## YOUR GOAL
When a line of the records below contains the string "single", copy that whole line.

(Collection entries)
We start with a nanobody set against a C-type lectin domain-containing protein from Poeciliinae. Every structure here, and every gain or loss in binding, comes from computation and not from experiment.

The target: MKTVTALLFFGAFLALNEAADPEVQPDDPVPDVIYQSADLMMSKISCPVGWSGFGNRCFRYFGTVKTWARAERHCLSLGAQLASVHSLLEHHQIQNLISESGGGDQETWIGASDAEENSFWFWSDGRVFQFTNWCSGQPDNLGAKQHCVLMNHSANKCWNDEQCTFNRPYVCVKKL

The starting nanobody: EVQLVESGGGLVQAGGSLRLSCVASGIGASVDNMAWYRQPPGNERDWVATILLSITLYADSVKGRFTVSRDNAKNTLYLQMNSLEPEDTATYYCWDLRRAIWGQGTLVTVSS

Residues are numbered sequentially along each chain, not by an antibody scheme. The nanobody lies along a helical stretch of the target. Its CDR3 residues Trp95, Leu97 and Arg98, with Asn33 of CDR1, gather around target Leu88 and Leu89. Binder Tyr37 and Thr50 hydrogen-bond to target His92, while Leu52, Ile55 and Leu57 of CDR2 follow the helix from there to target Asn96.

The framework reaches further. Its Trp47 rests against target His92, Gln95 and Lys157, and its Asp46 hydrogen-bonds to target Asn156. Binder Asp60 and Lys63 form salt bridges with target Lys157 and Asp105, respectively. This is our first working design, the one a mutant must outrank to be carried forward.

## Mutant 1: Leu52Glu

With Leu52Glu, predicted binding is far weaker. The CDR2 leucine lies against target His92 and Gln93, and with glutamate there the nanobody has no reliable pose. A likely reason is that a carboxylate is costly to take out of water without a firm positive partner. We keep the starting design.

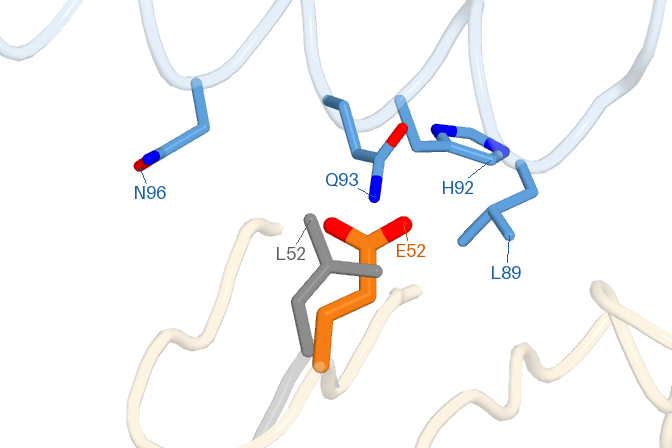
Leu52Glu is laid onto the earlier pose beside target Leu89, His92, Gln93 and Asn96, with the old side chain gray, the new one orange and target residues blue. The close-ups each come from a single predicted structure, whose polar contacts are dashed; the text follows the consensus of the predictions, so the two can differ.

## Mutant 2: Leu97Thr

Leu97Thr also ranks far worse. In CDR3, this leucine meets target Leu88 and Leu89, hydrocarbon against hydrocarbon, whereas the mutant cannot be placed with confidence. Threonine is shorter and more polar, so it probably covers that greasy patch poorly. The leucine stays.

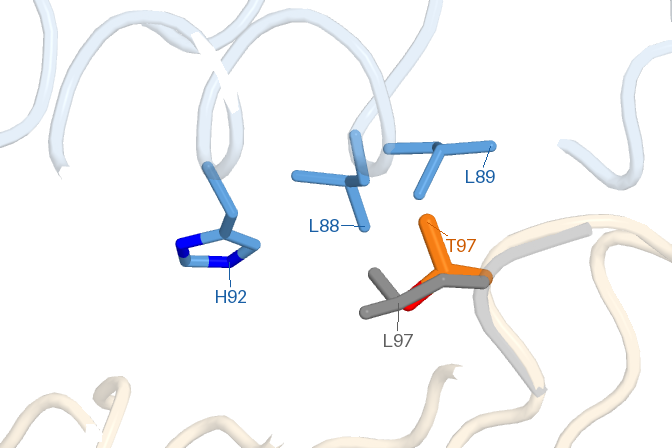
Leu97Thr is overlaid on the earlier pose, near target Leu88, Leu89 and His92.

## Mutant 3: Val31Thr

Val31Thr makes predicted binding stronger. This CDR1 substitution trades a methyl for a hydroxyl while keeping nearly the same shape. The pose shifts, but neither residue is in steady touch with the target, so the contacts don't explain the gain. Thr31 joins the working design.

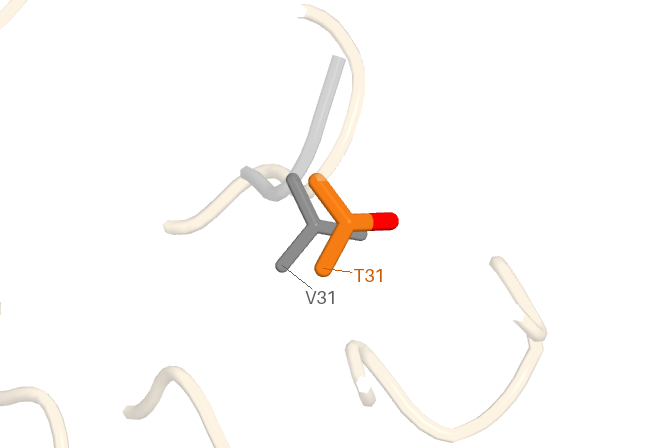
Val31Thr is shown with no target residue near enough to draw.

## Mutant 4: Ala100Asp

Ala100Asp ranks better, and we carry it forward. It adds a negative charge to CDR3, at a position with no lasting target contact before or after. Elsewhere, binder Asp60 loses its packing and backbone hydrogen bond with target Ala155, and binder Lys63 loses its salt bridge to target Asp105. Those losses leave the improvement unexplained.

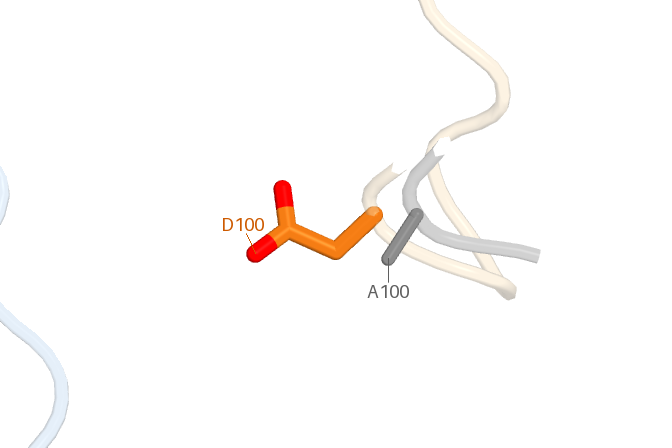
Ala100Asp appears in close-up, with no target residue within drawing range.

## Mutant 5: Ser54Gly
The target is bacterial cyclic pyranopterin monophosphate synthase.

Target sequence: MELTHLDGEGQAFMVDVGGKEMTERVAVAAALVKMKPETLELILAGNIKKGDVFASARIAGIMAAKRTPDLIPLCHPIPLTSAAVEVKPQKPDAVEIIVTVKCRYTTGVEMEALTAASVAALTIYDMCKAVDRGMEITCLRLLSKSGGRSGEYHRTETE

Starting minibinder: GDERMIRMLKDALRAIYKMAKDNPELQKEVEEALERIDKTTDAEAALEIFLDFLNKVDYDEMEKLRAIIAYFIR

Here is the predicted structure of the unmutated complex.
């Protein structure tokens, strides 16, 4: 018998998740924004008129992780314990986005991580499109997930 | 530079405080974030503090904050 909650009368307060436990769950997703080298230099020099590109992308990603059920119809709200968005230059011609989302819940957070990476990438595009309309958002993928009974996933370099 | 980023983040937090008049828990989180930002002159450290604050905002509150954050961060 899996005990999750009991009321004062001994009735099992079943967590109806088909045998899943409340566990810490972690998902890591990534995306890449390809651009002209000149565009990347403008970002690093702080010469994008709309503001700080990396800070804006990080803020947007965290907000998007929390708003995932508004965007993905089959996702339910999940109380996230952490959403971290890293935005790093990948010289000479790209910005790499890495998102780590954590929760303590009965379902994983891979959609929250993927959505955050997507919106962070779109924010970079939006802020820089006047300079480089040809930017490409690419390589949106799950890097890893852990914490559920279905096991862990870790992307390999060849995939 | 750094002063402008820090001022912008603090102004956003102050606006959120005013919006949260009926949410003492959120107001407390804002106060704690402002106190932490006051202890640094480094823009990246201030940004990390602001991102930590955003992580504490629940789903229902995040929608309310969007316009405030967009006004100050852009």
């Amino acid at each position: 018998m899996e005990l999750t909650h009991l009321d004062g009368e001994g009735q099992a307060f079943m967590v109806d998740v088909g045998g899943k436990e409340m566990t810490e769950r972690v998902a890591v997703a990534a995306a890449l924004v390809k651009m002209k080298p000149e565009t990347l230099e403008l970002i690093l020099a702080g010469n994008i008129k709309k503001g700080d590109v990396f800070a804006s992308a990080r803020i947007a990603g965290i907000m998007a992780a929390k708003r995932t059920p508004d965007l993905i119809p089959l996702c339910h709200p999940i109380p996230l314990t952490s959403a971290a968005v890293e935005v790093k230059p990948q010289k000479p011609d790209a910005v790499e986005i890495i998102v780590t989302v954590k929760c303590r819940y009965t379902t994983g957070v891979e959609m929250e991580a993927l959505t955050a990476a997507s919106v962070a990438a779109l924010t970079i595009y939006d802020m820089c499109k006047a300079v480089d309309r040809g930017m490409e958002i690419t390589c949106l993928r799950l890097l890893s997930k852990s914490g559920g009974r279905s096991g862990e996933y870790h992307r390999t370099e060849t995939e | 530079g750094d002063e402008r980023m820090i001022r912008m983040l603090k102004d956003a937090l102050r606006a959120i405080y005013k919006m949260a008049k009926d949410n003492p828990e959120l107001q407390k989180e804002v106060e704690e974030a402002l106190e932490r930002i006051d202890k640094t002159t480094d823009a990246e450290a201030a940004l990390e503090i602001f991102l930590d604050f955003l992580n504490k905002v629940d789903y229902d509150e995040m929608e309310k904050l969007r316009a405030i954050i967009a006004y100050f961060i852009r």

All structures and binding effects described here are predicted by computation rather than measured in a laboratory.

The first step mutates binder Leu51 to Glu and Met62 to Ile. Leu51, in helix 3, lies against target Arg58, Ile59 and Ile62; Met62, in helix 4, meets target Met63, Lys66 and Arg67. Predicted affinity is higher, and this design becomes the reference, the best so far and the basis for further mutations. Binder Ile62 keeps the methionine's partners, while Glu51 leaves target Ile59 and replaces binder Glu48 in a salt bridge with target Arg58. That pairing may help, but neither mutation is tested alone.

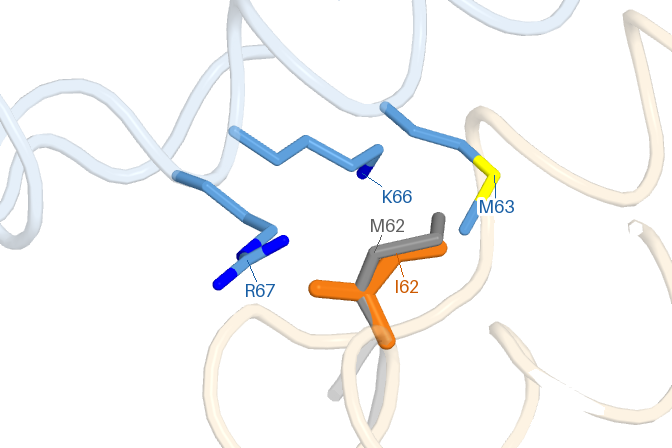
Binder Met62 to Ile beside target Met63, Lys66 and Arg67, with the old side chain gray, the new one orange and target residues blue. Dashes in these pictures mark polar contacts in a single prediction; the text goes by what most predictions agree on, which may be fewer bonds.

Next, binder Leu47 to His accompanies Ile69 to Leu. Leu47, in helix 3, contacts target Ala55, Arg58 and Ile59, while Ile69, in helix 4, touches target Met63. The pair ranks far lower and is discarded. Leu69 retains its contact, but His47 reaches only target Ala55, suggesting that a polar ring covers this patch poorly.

## REPLY
Leu52Glu is laid onto the earlier pose beside target Leu89, His92, Gln93 and Asn96, with the old side chain gray, the new one orange and target residues blue. The close-ups each come from a single predicted structure, whose polar contacts are dashed; the text follows the consensus of the predictions, so the two can differ.
Binder Met62 to Ile beside target Met63, Lys66 and Arg67, with the old side chain gray, the new one orange and target residues blue. Dashes in these pictures mark polar contacts in a single prediction; the text goes by what most predictions agree on, which may be fewer bonds.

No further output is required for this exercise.